Life

My Husband Is a Good Man. But at Home, He Acts Like a Clueless Intern.

He's not alone — and it needs to stop.

by Liza Monroy
Updated: 
Originally Published: 
A man in a black shirt scratching his head while looking at an open fridge

My liquefied brain is leaking out my nipples. This is the only reasonable explanation for how I feel postpartum. I’m breastfeeding the newborn on the couch as my 3-year-old rips through the living room screaming “Chaos! Chaos! Chaos!” — a war cry she refashioned from my protestations. She shreds magazines and scatters the detritus as my husband, father to these two tiny humans, unloads the dishwasher.

“Hey love,” he calls out. “Where does this go?”

“What is ‘this’?” I inquire forcefully. “I can’t even see what you’re talking about.”

He pops out from around the doorway wearing the Steven Universe T-shirt I gave him for our anniversary — I find him winning even when I feel like I’m losing — holding a spatula.

“Where do you keep it?” he asks.

“Where do I keep it? Where do you think it should go?”

While my outside appearance is demure, I’m tempted to tell him where he can actually put it. It drives me insane that he thinks it’s my job to know, but what bothers me even more is my own role in fostering this frustrating cycle of dependency. I worry that while I’m trying to raise decisive, independent kids, I’m inadvertently encouraging my partner’s infuriating tendency to cast me as household CEO. And I resent myself just as much for continuing to play into it.

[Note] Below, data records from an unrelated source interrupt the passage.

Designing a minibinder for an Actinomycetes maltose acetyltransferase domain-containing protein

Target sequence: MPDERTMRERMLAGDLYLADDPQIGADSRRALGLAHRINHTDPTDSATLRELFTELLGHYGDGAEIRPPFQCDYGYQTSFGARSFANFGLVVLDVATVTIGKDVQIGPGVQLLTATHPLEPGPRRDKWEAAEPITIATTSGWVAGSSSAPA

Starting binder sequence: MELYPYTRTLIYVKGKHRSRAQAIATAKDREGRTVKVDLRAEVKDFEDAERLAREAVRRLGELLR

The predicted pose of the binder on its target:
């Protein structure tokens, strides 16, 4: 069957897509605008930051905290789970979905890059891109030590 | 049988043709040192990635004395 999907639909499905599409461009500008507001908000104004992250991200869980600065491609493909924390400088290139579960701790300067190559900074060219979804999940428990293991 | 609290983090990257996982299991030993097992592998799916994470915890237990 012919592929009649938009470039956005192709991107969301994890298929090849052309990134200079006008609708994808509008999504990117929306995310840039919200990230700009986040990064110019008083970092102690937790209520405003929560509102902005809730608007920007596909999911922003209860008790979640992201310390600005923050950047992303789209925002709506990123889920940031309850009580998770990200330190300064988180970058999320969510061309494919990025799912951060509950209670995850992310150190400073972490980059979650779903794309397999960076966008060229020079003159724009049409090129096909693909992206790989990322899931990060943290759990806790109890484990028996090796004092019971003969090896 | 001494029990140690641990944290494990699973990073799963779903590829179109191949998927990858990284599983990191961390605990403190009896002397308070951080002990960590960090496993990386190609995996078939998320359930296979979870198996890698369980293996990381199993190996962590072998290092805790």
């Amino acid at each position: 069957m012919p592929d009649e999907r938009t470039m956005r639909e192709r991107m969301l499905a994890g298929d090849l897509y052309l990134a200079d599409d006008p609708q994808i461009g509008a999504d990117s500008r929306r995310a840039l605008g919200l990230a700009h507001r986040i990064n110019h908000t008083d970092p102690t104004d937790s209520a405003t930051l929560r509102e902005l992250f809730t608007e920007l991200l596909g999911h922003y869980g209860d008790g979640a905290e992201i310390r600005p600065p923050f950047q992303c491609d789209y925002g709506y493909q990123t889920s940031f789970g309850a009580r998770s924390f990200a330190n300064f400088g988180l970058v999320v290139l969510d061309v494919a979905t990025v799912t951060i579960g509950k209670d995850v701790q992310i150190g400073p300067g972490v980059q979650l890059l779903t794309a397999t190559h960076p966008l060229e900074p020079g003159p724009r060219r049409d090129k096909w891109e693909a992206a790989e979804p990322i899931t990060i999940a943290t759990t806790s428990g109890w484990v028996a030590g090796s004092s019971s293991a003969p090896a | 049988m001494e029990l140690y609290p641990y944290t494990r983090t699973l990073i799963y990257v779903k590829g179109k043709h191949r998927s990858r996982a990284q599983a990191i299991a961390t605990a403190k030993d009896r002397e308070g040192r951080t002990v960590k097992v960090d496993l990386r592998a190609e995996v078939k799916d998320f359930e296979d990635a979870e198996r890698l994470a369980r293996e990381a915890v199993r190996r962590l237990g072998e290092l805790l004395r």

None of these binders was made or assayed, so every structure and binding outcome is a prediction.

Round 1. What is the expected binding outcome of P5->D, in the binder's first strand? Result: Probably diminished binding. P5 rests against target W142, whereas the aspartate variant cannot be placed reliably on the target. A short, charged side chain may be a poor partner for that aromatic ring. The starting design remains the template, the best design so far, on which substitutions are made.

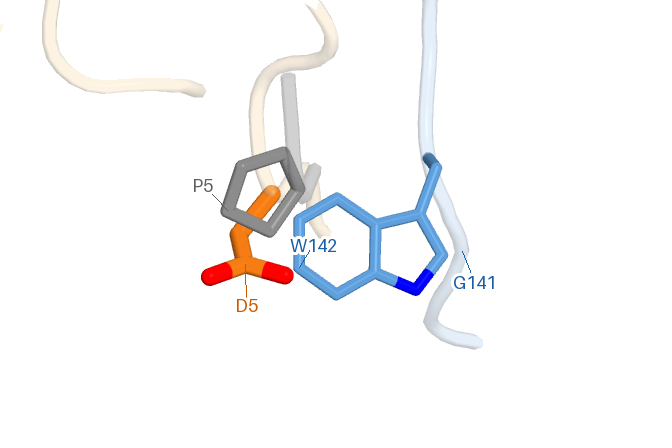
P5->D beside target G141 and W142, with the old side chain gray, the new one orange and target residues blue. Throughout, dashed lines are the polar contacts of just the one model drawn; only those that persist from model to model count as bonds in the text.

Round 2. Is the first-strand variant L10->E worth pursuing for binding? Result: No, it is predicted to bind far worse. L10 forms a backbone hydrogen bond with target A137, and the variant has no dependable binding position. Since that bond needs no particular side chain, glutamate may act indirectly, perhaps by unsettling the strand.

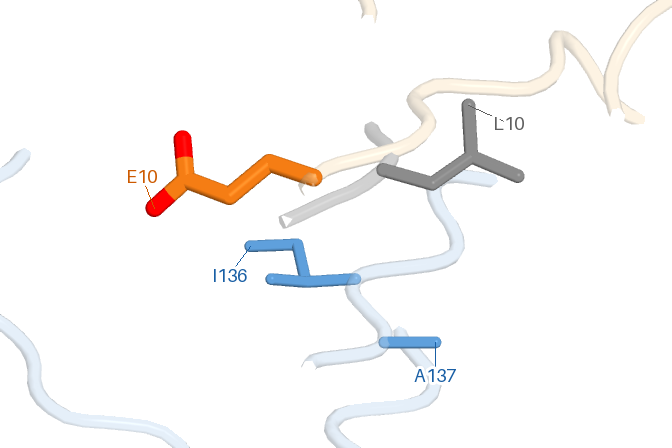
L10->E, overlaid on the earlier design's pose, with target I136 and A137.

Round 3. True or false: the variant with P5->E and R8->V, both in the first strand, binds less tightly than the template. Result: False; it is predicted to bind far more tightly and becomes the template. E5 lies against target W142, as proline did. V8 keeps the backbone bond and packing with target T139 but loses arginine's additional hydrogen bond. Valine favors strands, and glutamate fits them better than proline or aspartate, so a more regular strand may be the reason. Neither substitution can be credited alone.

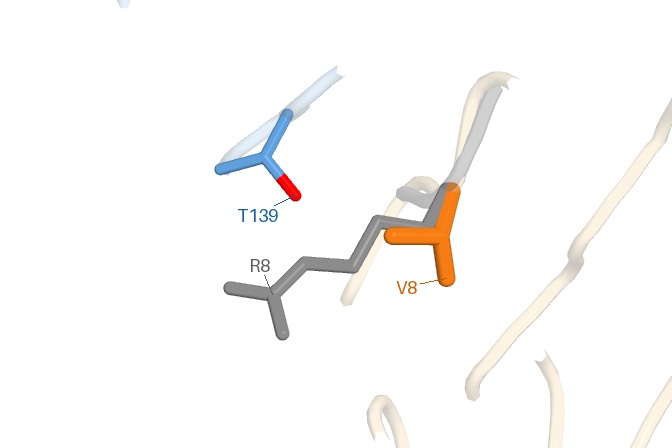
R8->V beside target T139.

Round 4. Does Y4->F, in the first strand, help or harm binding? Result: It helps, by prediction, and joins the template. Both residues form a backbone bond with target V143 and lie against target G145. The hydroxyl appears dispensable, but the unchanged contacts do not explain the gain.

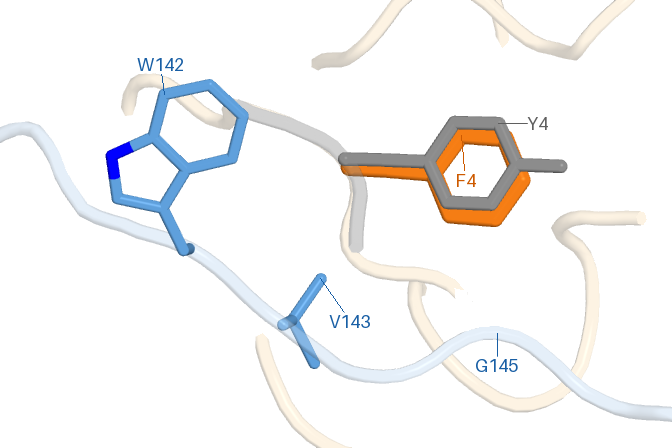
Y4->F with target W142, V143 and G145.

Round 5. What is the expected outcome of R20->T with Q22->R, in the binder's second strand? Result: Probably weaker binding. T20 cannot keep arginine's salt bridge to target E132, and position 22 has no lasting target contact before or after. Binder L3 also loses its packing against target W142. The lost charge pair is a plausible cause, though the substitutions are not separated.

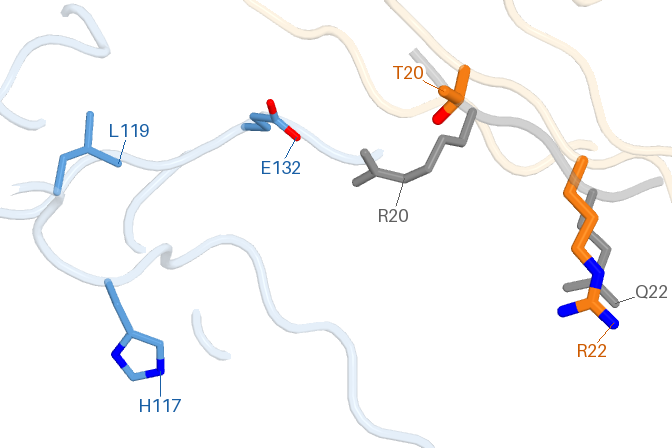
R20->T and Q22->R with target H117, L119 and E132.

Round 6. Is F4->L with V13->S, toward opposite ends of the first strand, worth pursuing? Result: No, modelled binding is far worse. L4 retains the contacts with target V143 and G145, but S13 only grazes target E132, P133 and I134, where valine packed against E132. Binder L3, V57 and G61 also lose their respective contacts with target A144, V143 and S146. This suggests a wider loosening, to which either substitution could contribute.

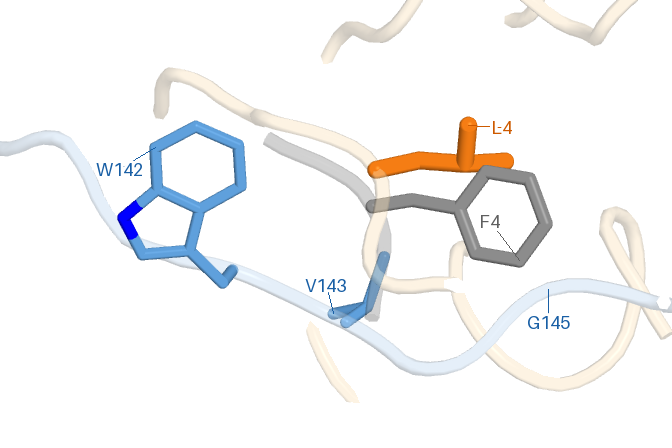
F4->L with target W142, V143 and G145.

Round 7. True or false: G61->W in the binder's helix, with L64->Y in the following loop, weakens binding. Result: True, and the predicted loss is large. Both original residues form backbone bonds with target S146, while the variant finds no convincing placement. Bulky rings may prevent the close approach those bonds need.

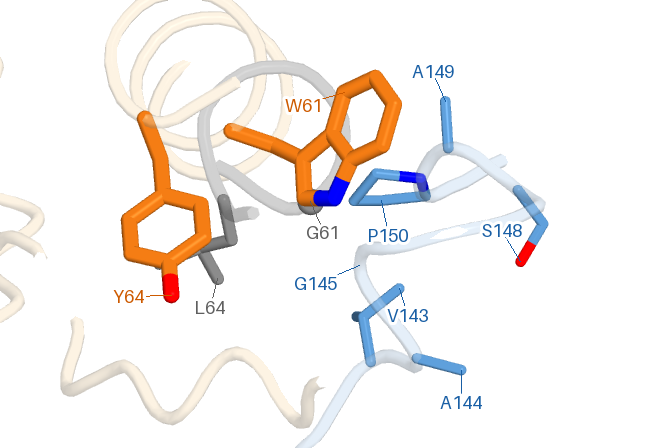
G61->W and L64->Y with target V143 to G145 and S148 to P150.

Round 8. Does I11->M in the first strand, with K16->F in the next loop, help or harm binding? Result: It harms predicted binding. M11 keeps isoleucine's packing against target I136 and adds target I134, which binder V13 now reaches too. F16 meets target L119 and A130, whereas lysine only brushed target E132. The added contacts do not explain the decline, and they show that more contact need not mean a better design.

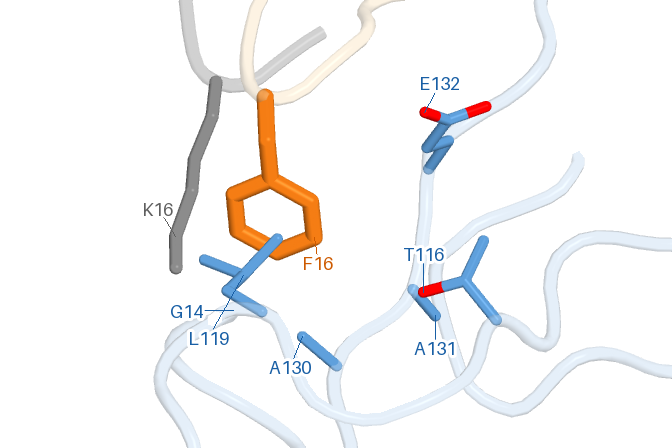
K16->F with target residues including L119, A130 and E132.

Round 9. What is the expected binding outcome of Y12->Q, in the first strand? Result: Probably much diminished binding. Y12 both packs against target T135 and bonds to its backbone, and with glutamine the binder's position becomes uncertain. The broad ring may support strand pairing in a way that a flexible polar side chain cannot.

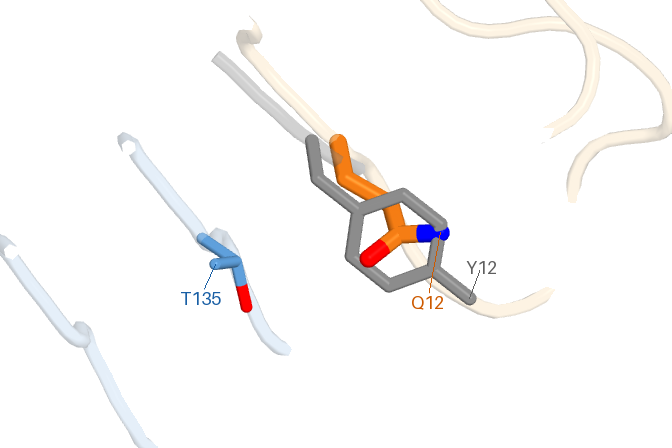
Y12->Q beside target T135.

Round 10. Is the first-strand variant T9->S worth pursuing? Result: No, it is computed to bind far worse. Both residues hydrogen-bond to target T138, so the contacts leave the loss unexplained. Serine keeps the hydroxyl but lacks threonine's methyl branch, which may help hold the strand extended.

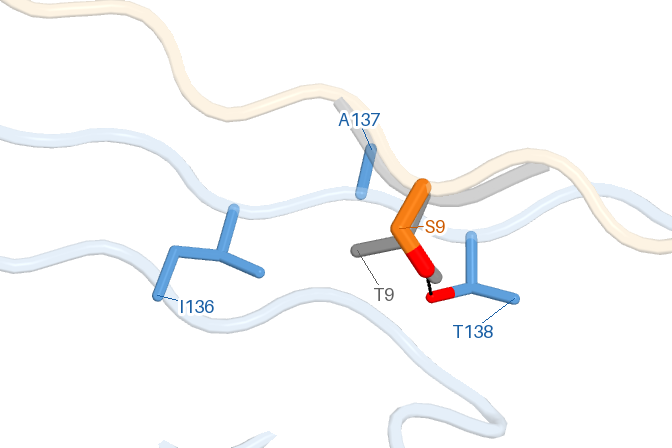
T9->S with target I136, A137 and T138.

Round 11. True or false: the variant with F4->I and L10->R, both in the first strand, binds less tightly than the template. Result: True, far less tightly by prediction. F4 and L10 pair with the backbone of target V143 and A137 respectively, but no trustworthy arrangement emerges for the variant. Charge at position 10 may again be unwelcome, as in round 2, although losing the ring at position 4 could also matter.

Other than this, our relationship is pretty egalitarian — we have careers, we co-parent, we share responsibilities as much as possible — but when it comes to household management and scheduling, my husband, a considerate special-ed teacher, seems forgetful and even lazy, as if he’s the lackadaisical intern to my executive.

This leads to what I will call “The Cycle”: He asks me where stuff goes, I get frustrated at being assumed boss of domestic territory — and frustration builds. Like many mothers, I get tired of carrying the “mental load.” I resent the notion that it’s my job to not only know where the spatula goes but also to decide it goes in the drawer to the left of the stove.

My husband says he’s just trying to be respectful. He says he asks not because he thinks I should be in charge of everything around the house, but because he is particular about where he wants the things he uses frequently to go, that if our roles were reversed, he would simply say, “It goes on the top shelf of the pantry.”

It casts the issue in a different light, but shadows remain: His belief that asking me what goes where about cookware and baby clothes is unrelated to traditional gender roles buttresses his argument that I’m seeing something that isn’t there. My husband, who also owns and proudly wears a t-shirt reading, “This is What a Feminist Looks Like,” seems to overlook the fact that he still treats details as “women’s work.” He doesn’t have the nanny’s phone number. He’s coordinated a play date exactly once (I was out of town). He’ll ask me if we are out of milk as he’s staring into the refrigerator, checking for milk. (Do you see milk in there?! DO YOU? SEE? MILK?)

He should know when the pediatrician’s appointments are, which days the kid is in preschool, and where to find the Pyrex baking dish, even if he has to open his notes app to recall. He doesn’t. I love him, but this strikes me as the strongest argument against my affections.

It reminds me of the reason he says he doesn’t plan surprise date nights: He’d rather discuss potential plans and settle on something I will definitely like. But here’s the thing: What I’d like is to know that he’s competent enough to make a plausible plan. Or, barring that, to try.

What’s the answer? Unload the mental load on robots, maybe one of those high-tech refrigerators that will text us when we’re out of milk?

A few weeks ago, a friend and mother of three came over. As she fed her four-month-old, her husband wordlessly handed her a glass of water. He always does, she mentioned, because he knows that breastfeeding makes her parched. “They can be trained,” she said.

It wasn’t lost on me that she was talking about her husband as though he was a terrier. But I also understood why. It felt like he’d learned a trick. Specifically, it felt like he’d learned a trick that my husband had not. He had learned to take initiative. I wondered, in that moment, if I might have trained my husband not to do that — if, in providing answers readily, I had relieved him of the impulse to solve problems on his own.

But I don’t think that’s what happened. What I think happened is that my husband began to equate diffidence and respect and continued to do so because it was convenient for him. I’m sure it didn’t happen consciously. He’s not a Machiavellian man and I know he loves me. But he’s also not helping me shoulder the load.

So the next time my husband asks me where to put the spatula, I won’t tell him. He’ll put it where he puts it and if I have to dig around in some drawers before I can fry an egg, I’ll know it’s a small inconvenience in service of him climbing our household corporate ladder. Eventually, we’ll have a home without interns or CEOs, one we truly run together —in organization and in chaos.